Brief -> Go through the records and filter out every line lacking the word "lead"; copy the lines that remain.

Source material ->
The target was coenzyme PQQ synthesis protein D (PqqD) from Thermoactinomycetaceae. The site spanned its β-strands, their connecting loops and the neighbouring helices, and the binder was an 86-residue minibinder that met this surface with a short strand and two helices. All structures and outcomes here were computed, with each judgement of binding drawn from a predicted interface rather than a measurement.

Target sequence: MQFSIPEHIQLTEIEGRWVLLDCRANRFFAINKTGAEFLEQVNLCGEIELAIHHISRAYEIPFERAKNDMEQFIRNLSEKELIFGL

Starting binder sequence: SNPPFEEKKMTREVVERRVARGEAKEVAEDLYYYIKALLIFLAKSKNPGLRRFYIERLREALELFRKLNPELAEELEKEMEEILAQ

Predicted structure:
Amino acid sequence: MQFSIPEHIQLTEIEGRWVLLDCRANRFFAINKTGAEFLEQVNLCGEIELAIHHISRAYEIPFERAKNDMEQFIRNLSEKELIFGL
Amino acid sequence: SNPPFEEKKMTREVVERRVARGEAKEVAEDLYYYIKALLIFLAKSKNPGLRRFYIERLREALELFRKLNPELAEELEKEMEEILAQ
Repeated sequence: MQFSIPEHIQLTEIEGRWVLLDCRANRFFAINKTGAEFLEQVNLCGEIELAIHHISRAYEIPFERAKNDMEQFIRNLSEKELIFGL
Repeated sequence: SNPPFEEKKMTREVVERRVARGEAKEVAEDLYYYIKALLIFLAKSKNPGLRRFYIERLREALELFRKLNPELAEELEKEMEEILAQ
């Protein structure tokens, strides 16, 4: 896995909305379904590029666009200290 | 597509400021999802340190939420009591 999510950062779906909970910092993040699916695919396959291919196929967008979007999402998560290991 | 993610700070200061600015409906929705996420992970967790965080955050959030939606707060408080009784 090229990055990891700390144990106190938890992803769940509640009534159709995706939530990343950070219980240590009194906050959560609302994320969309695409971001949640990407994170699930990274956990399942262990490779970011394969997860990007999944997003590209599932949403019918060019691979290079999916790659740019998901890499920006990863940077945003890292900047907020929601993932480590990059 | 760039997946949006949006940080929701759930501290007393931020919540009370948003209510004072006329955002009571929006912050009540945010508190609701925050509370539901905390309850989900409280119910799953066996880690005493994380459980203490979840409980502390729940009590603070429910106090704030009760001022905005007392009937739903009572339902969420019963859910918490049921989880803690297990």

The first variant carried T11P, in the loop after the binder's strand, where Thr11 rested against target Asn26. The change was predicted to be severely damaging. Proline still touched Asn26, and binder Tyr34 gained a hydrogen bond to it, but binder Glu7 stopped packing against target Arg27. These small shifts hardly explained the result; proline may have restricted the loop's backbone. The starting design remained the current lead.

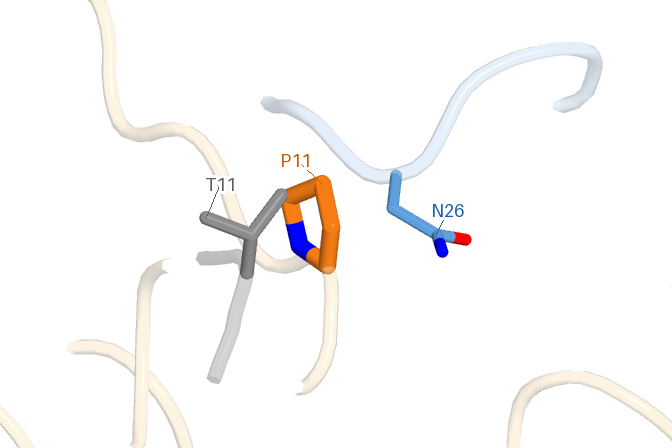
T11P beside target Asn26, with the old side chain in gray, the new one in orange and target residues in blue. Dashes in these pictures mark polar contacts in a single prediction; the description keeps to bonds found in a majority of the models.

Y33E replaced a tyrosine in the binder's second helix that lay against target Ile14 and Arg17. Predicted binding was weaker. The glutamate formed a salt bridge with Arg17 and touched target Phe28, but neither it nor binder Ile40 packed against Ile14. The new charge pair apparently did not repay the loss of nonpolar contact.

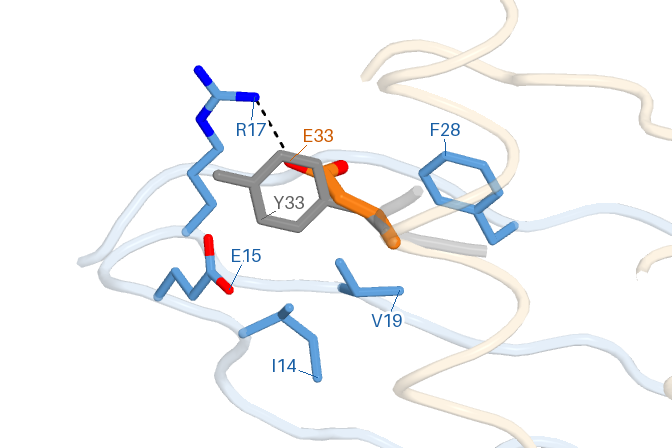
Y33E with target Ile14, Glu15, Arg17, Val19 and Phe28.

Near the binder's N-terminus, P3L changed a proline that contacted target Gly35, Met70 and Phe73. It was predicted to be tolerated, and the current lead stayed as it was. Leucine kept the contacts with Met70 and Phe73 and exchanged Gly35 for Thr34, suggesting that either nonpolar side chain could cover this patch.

Solution for this task ->
The first variant carried T11P, in the loop after the binder's strand, where Thr11 rested against target Asn26. The change was predicted to be severely damaging. Proline still touched Asn26, and binder Tyr34 gained a hydrogen bond to it, but binder Glu7 stopped packing against target Arg27. These small shifts hardly explained the result; proline may have restricted the loop's backbone. The starting design remained the current lead.
Near the binder's N-terminus, P3L changed a proline that contacted target Gly35, Met70 and Phe73. It was predicted to be tolerated, and the current lead stayed as it was. Leucine kept the contacts with Met70 and Phe73 and exchanged Gly35 for Thr34, suggesting that either nonpolar side chain could cover this patch.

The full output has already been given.